**REQUIREMENT:**
Write out every line below that includes the word "contact".

**DATA:**
■ ■ ■ ■ ■

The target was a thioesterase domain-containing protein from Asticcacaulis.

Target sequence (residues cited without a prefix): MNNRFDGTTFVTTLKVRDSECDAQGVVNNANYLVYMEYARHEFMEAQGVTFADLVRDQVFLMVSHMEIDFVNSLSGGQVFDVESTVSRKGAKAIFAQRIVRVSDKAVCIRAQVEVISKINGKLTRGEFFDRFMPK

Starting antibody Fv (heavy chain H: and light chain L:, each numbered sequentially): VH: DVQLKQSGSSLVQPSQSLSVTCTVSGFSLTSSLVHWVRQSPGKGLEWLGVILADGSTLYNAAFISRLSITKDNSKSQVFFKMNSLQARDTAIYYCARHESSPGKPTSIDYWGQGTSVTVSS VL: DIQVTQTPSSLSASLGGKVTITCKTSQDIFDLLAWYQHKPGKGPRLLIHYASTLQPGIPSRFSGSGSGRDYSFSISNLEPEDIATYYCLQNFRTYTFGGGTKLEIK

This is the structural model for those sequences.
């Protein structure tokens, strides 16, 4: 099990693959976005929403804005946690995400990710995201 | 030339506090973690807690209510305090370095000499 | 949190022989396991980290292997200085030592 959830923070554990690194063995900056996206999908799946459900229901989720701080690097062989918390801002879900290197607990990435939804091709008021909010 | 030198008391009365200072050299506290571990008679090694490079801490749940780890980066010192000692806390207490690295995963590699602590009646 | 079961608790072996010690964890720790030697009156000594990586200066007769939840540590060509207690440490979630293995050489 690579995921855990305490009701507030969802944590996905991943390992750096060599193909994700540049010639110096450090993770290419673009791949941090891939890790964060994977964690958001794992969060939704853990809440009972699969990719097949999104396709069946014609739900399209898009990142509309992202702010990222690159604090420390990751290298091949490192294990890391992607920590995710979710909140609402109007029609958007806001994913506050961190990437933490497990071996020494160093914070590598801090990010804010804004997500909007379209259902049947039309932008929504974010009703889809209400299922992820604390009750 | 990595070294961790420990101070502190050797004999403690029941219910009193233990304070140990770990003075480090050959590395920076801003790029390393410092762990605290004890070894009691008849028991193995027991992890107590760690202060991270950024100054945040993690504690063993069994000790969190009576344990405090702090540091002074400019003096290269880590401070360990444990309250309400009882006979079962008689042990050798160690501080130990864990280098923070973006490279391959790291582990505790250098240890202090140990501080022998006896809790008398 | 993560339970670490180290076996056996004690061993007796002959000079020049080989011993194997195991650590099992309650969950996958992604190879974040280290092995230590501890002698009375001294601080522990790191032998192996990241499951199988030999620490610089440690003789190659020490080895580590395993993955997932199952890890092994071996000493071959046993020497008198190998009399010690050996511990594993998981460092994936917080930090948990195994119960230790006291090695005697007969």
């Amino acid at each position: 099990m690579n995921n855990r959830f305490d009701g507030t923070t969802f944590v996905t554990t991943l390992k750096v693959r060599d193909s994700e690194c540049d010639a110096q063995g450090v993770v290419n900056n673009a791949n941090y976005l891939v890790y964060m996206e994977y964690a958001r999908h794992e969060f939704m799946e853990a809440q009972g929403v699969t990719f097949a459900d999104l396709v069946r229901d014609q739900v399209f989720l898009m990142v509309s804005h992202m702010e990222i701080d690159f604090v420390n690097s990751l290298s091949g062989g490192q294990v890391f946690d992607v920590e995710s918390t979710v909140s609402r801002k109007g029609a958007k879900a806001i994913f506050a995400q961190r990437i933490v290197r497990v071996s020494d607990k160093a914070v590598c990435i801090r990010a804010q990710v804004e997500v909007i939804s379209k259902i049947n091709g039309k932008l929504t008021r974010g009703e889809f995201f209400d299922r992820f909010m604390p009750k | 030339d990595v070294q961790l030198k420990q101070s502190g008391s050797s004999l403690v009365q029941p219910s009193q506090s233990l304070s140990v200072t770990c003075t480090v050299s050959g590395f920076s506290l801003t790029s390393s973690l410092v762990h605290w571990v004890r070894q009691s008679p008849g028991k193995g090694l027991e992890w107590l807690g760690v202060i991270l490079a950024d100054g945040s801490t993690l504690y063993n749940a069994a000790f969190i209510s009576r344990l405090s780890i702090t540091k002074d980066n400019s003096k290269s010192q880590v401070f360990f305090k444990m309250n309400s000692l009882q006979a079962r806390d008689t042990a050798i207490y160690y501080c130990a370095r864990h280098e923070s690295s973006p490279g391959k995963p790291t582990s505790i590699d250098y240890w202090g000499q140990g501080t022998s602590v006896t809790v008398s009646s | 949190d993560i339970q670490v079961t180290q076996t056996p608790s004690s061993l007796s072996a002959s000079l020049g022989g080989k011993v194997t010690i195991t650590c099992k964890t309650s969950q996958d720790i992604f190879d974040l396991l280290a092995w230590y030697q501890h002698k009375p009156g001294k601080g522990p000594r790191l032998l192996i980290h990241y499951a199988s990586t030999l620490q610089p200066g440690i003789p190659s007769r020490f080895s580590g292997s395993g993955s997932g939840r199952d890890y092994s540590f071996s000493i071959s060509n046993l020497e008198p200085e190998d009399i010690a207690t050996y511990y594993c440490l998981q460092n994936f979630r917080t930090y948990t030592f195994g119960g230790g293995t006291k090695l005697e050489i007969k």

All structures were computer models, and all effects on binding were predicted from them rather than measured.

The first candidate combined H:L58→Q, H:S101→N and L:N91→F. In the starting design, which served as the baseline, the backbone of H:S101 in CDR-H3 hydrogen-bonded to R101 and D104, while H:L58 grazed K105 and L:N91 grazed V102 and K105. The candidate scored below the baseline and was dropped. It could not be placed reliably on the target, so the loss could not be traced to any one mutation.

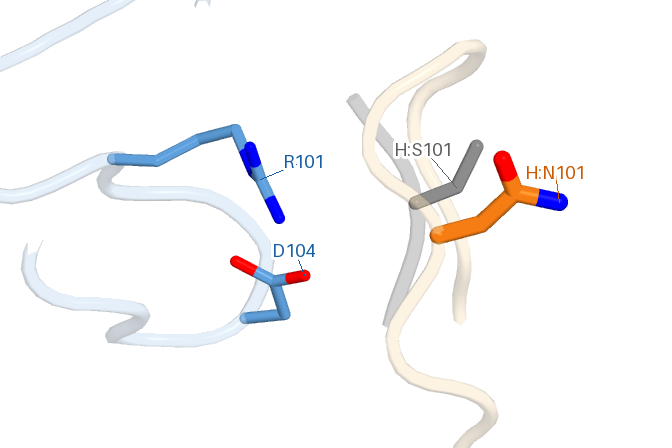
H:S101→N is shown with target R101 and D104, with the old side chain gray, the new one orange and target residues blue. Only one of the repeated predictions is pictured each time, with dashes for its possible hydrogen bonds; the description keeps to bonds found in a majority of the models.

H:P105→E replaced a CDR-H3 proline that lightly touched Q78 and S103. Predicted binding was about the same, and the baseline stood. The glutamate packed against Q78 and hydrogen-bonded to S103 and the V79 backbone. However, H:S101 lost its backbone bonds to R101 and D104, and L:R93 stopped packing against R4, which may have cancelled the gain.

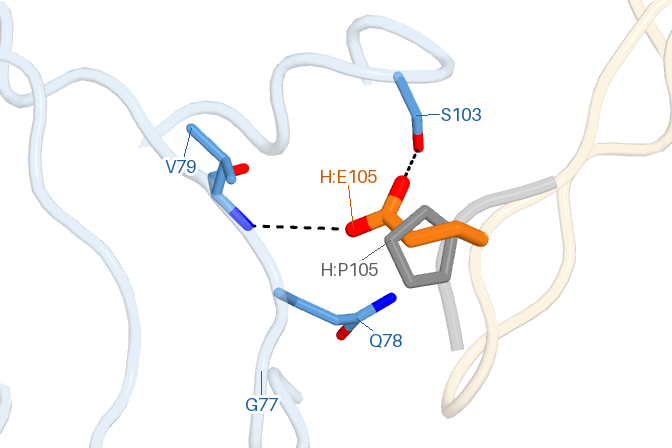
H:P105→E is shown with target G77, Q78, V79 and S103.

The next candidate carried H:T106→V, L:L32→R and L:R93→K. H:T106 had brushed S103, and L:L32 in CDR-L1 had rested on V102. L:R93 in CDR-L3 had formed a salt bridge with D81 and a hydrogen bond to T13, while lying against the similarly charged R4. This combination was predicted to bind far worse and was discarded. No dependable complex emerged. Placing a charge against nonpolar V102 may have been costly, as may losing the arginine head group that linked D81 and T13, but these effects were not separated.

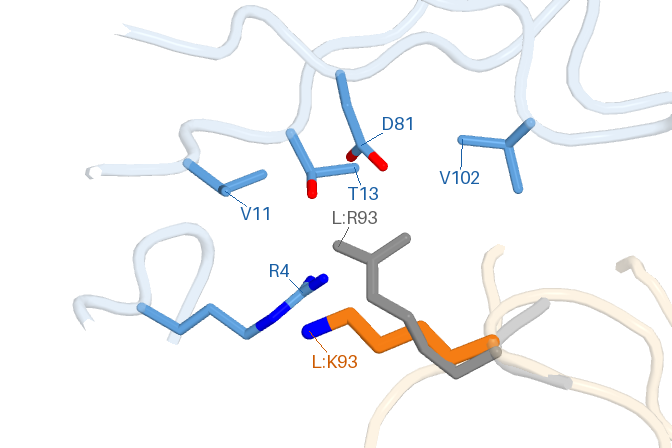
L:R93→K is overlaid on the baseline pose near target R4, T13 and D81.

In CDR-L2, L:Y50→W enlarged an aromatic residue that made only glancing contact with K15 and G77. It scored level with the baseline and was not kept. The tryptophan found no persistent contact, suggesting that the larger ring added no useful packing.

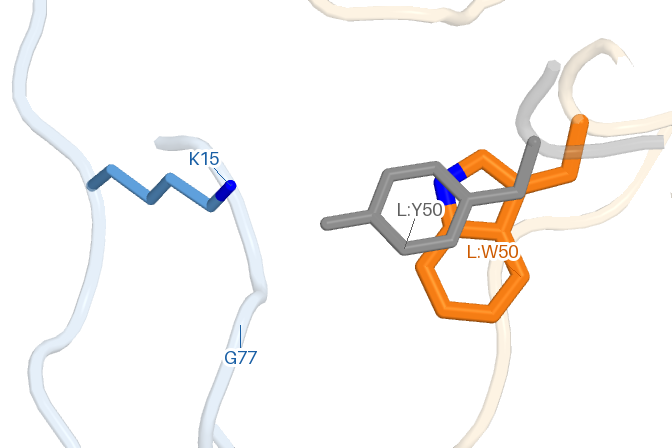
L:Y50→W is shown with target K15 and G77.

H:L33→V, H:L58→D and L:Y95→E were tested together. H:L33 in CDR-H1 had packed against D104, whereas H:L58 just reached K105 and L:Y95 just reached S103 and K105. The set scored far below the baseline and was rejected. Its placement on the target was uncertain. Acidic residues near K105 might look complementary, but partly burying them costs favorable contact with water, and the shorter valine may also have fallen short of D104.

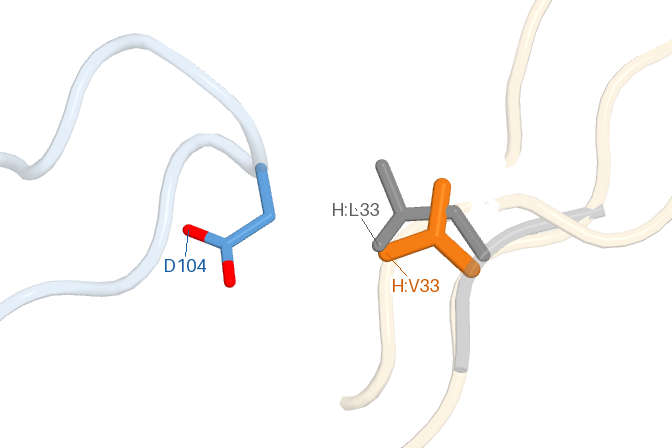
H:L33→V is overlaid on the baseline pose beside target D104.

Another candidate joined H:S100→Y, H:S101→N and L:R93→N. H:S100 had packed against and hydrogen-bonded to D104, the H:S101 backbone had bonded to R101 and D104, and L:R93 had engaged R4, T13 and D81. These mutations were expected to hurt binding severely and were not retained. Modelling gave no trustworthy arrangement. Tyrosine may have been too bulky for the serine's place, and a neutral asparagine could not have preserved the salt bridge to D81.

■ ■ ■ ■ ■

**YOUR RESPONSE:**
In CDR-L2, L:Y50→W enlarged an aromatic residue that made only glancing contact with K15 and G77. It scored level with the baseline and was not kept. The tryptophan found no persistent contact, suggesting that the larger ring added no useful packing.
H:L33→V, H:L58→D and L:Y95→E were tested together. H:L33 in CDR-H1 had packed against D104, whereas H:L58 just reached K105 and L:Y95 just reached S103 and K105. The set scored far below the baseline and was rejected. Its placement on the target was uncertain. Acidic residues near K105 might look complementary, but partly burying them costs favorable contact with water, and the shorter valine may also have fallen short of D104.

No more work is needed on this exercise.